O fazer de um pesquisador
Atualmente, retomar o método desenvolvido por Morin, em 1945, para as pesquisas a serem desenvolvidas pelas universidades se mostra desafiador por inúmeros motivos, dentre eles, o fato de ser preciso ter uma visão ao mesmo tempo telescópica e microscópica dos fenômenos, de forma a entender tanto aspectos gerais quanto particulares. “Outro motivo é a necessidade de se constituir um grupo multidisciplinar para estudar as múltiplas dimensões de um fenômeno, colocar os conceitos em perspectiva, confrontar os relatos dos pesquisadores, rever a estratégia de abordagem, mudá-la se for necessário”, afirma os pesquisadores da UFRN.
Contudo, mesmo com as barreiras, é possível incentivar que pesquisa dos dias atuais seja voltada para a metodologia de Morin. Na UFRN, por exemplo, os professores destacam dois grupos de pesquisa que trabalham em cima dessa perspectiva há muitos anos, como o Marginália e o Grecom.
O Grecom é coordenado pela professora Maria da Conceição Xavier de Almeida, do Centro de Educação (CE/UFRN), principal interlocutora de Edgar Morin em Natal/RN. Há 25 anos, o grupo trabalha de forma transdisciplinar com pesquisadores de diversos campos, entre eles, da Física, Matemática, Pedagogia, Sociologia, Geografia, Artes, Direito, Biologia e Ecologia. “Durante todos estes anos, o Grecom tem feito um trabalho de semear pequenas ilhas de resistência, de abertura, de ousadia, de criatividade no pensamento. Qualquer tema pode ser importante, dependendo de como o abordamos”, diz Alex Galeno.

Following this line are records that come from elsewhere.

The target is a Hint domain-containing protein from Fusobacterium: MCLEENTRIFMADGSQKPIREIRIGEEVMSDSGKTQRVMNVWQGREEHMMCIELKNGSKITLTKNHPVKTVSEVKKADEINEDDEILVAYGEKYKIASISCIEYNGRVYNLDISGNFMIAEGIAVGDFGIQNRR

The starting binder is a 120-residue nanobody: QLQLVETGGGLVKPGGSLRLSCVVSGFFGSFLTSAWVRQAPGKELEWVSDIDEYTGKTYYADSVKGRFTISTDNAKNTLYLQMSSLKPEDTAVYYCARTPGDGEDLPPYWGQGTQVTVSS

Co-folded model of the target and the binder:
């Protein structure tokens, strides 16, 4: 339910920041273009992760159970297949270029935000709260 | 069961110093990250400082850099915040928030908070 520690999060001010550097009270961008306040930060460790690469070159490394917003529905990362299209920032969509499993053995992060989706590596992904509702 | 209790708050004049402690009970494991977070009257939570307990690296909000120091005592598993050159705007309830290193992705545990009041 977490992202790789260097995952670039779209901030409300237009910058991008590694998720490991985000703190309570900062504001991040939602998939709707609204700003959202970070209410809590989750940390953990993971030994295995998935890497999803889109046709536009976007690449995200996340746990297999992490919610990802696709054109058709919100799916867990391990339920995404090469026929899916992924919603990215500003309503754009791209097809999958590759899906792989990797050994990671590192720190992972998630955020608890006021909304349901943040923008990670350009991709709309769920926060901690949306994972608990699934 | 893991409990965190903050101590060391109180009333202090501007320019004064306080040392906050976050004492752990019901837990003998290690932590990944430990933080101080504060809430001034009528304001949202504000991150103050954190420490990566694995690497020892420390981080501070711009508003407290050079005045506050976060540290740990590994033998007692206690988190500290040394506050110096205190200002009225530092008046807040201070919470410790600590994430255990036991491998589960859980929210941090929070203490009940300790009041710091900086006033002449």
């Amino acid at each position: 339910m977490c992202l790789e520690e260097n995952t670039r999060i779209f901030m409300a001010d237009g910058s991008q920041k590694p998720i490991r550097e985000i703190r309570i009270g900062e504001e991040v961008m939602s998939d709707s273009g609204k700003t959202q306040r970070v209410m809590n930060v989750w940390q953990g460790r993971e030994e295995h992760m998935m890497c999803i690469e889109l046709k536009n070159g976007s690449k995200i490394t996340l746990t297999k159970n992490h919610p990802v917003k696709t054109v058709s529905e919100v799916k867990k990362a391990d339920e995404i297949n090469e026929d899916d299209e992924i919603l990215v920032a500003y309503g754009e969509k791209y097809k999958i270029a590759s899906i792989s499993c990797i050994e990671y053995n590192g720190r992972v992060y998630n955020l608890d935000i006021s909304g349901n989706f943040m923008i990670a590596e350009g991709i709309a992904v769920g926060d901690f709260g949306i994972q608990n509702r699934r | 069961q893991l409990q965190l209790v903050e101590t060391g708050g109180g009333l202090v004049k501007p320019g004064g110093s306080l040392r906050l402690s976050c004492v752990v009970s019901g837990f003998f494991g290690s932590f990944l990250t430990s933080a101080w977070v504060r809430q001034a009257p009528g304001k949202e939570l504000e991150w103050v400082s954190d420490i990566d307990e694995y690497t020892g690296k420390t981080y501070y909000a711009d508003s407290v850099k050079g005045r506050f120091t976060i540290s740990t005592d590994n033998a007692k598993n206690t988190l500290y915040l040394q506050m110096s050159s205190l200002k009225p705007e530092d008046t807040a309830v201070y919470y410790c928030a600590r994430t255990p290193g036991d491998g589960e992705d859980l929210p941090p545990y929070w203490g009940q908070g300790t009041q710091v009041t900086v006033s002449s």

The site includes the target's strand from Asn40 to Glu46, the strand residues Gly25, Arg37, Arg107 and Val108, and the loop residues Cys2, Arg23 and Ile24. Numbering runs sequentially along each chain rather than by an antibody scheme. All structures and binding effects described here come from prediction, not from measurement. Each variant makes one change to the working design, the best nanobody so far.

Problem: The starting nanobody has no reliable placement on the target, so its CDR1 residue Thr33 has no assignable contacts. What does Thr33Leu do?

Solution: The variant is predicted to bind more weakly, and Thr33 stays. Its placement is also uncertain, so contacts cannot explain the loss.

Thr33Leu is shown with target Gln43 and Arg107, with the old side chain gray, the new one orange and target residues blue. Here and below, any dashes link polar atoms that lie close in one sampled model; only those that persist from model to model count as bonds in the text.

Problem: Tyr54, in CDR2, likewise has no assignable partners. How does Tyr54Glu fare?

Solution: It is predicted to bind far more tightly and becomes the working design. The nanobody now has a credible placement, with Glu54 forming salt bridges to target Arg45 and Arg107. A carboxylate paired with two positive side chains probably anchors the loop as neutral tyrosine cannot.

Abrindo portas, o Grecom inspirou a criação de outros grupos de pesquisas na UFRN, como é o caso do Marginália, coordenado pelos professores Alex e Fagner. Sendo um grupo mais recente, trabalha com as abordagens, os métodos e dinâmicas de pesquisas dos integrantes. Desenvolvendo análises dos projetos de cada um e realizando oficinas do pensamento, atividades de exposição e discussão de textos, além de debates com convidados especiais. Assim como o Grecom, participam do Marginália pesquisadores de áreas distintas, dos campos da história, comunicação, sociologia e tecnologia.
Os dois grupos de pesquisa atuam como fomentadores para que os pesquisadores tenham um espaço de discussão sobre seus métodos e conheça referências em diferentes áreas, para que a visão sobre o objeto de pesquisa ganhe amplitude. Do contrário, metodologias e autores continuarão sendo utilizados para que se chegue aos mesmos resultados já obtidos anteriormente por outros pesquisadores.

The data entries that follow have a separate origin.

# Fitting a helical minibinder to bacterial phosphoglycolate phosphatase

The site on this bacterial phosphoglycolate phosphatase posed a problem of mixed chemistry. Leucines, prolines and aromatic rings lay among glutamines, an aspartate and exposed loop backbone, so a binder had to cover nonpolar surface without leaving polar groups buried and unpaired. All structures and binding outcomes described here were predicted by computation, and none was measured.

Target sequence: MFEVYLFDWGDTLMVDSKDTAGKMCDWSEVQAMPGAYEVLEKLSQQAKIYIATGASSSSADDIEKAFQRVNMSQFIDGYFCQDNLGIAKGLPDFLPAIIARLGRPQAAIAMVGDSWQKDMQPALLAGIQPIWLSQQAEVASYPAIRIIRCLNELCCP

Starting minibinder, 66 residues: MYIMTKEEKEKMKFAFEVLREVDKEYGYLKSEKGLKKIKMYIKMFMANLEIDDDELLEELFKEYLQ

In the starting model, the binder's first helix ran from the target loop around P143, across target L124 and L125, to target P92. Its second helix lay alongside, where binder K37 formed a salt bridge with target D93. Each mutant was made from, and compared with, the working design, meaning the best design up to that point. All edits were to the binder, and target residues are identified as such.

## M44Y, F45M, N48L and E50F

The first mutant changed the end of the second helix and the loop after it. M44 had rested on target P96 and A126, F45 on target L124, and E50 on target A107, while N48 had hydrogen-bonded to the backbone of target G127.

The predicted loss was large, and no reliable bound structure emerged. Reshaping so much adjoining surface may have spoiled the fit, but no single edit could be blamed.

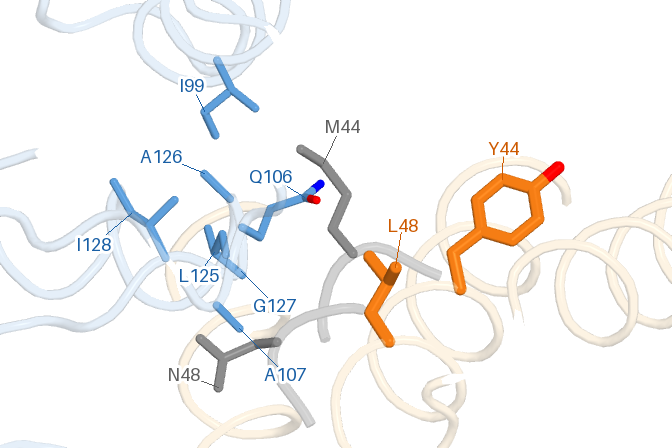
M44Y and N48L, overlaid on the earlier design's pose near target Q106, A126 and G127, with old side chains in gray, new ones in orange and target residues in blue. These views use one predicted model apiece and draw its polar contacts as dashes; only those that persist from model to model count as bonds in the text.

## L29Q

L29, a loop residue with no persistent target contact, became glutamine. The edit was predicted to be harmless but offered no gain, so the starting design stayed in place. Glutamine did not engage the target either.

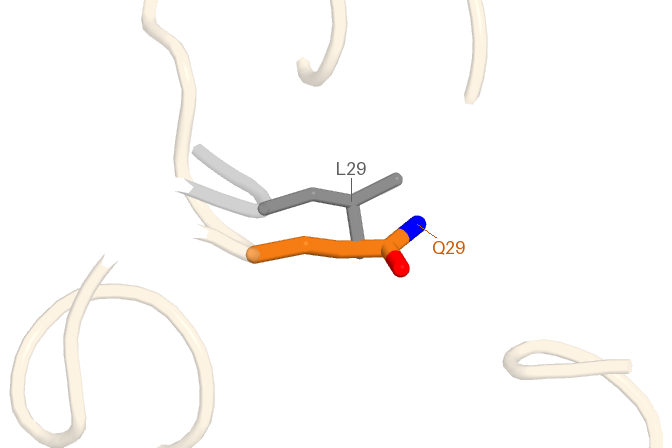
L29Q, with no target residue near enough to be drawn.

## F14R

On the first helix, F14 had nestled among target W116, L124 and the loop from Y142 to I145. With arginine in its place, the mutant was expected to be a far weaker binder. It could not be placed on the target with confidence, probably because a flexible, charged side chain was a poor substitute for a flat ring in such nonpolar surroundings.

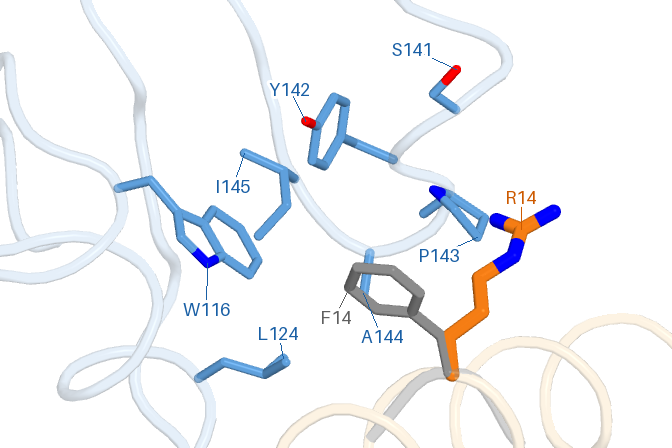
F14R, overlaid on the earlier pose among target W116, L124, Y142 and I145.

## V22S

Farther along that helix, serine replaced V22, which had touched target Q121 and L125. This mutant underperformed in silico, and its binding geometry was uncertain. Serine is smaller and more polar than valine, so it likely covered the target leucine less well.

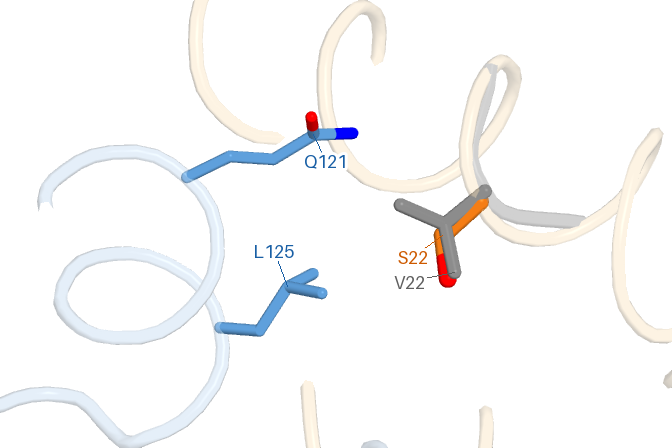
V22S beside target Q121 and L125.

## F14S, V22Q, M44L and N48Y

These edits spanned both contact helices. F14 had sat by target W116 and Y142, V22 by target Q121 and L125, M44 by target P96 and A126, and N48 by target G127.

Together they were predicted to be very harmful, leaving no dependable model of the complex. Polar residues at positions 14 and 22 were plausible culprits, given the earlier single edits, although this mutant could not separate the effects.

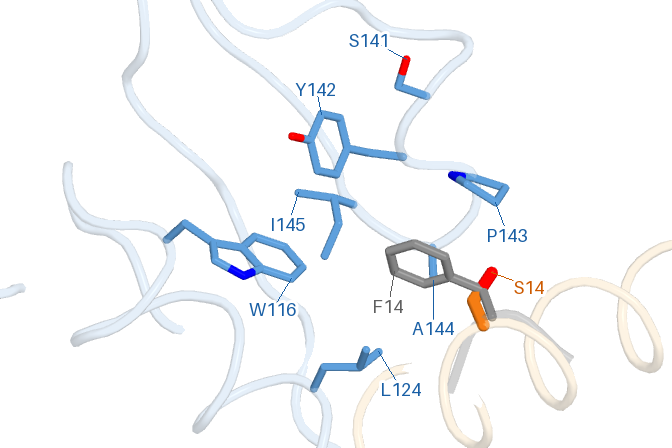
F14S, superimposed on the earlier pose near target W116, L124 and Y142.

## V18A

Alex Galeno e Fagner Torres explicam que, para Morin, embora cada pesquisador precise ter o domínio de alguns métodos de pesquisa, o essencial é que ele ouse e busque para além de sua área. “As disciplinas e as especialidades são importantes e necessárias, mas seus conceitos explicativos encontram limites na pesquisa e aí, por vezes, é necessário abrir-se ao diálogo com as outras áreas do conhecimento, promover um encontro de saberes. Pensamos que é nesse tensionamento, nessa fricção das ideias, nessa porosidade disciplinar que algo de novo pode advir”, concluem.